'Public School Choice' Bill Wins State Senate Approval

'Public School Choice' Bill Wins State Senate Approval

A bill increasing parents' ability to transfer children to another public school outside their home district advanced out of the state Senate Tuesday.  

Sen. Adam Pugh, R-Edmond, calls his bill "public school choice." Unless a grade level is full, students would be able to transfer at any time of the year without permission from the school they're leaving. 

“This bill is about a policy that is outdated of arbitrary school district lines that determine a child's future,” he told his colleagues. 

Each district would set their own student cap and could be audited for under-admitting students. Kids could transfer up to two times a year. 

“You could literally live across the street and not get to go to a school that you know is better than the one that you’re trapped in because you live on the wrong side of the street,” Sen. Kim David, R-Porter, said. 

Democrats argue the bill doesn’t get to the root of underperforming schools. 

“If students are transferring out of their homeschool will that drain resources from those neighborhood schools to be able to provide adequate services to the students that still remain in that school?” Sen. Cari Hicks, D-OKC, asked. 

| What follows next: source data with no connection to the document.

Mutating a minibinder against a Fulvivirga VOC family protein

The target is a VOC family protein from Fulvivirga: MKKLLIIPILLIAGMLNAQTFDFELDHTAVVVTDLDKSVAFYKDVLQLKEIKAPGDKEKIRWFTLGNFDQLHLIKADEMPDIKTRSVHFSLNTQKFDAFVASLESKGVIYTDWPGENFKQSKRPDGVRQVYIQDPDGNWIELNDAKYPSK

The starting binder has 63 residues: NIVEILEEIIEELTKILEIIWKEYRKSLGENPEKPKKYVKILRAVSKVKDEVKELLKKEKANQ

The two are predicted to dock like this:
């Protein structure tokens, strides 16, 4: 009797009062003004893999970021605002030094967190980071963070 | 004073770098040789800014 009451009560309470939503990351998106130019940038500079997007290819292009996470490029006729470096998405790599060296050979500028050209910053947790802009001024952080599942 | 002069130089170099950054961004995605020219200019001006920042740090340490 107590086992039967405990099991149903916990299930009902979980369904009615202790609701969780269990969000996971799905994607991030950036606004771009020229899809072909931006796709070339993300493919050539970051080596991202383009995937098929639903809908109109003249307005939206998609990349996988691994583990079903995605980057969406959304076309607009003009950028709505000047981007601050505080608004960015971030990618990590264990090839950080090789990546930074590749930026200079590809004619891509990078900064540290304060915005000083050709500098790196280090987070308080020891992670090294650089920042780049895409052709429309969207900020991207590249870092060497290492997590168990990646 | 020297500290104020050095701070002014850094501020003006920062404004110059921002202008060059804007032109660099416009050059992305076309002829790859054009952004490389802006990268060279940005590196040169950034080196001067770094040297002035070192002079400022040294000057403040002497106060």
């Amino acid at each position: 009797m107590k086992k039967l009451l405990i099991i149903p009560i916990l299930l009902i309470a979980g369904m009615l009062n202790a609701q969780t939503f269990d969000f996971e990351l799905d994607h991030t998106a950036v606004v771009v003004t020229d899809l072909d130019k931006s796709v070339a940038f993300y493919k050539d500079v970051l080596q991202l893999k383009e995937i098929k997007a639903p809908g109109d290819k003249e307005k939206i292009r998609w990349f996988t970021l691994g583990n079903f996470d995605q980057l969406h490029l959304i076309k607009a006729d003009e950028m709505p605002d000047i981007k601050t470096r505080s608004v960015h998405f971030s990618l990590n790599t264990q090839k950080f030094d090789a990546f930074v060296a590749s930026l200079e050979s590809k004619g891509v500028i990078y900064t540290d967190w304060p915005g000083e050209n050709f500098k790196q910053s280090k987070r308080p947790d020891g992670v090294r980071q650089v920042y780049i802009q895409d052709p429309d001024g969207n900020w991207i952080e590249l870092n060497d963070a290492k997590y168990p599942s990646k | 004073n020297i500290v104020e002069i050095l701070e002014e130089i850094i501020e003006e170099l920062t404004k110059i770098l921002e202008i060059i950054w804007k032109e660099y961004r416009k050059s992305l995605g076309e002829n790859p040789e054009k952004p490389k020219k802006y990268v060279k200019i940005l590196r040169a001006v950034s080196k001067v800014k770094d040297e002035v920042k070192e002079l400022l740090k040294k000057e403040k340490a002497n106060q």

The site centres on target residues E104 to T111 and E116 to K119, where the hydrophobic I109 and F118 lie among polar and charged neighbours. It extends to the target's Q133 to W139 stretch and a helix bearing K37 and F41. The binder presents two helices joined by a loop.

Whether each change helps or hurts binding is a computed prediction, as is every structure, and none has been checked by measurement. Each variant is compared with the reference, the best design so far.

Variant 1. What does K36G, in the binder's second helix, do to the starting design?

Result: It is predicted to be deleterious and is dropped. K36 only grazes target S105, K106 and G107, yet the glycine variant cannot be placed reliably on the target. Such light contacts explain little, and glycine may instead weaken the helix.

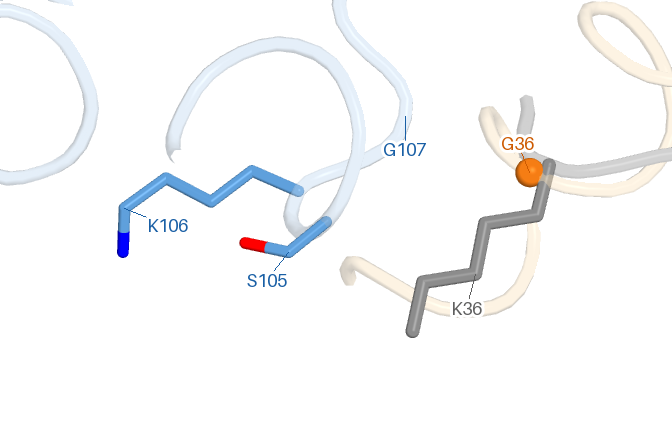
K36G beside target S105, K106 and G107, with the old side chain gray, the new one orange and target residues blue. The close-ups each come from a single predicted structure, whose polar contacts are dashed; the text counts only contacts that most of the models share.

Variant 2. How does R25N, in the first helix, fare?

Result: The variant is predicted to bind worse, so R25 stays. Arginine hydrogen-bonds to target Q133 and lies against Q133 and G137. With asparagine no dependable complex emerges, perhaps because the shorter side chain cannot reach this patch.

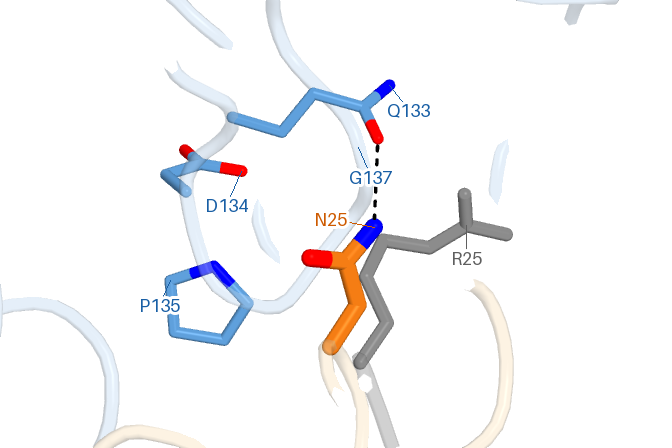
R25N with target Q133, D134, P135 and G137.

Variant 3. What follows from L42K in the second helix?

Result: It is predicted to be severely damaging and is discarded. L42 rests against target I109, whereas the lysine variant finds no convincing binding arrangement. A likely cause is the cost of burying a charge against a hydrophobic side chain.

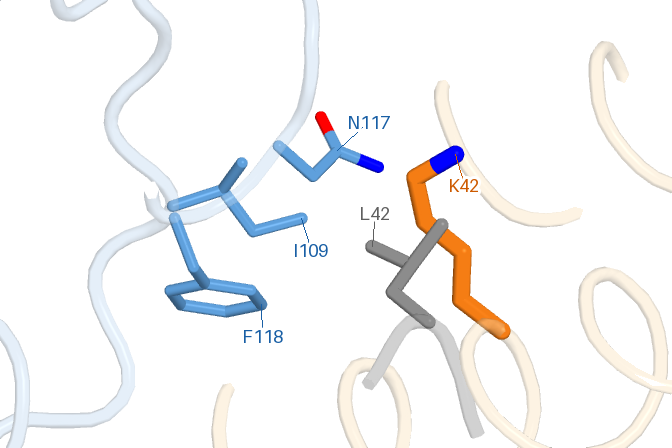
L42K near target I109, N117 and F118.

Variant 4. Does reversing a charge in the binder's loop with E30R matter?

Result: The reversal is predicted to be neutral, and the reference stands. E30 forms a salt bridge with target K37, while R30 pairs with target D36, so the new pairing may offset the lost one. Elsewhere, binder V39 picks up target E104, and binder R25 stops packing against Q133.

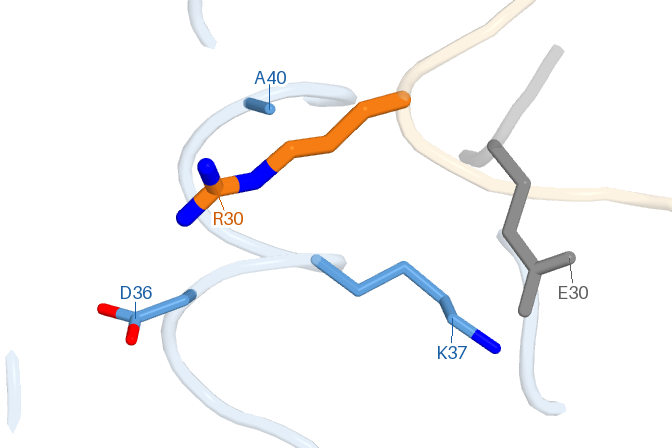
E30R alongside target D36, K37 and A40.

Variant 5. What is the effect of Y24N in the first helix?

Pugh said it would not negatively affect funding, later adding, “If it’s about funding, how much money does it take? I am the chair of education (committee) and no one has given me a dollar amount. How much money does it take then?” 

If a receiving district denies the transfer request, parents could appeal to the State School Board. 

The state's largest teachers’ union took issue with that.

"Locally elected boards of education should determine these student-centered issues for their communities," Oklahoma Education Association President Alicia Priest said in a statement. 

“The results increase in both schools -the schools that are gaining transfers as well as those schools that are having kids transfer out, because it does identify maybe some things that need to change in the school districts and then it incentivizes them to work hard to keep those kids there,” Pugh said. 

“It does not increase competition at all,” Sen. Mary Boren, D-Norman, Said. “It does stigmatize those communities and it does deplete their property values.” 

The bill passed the Senate 32-15. A similar bill passed the House 77-22.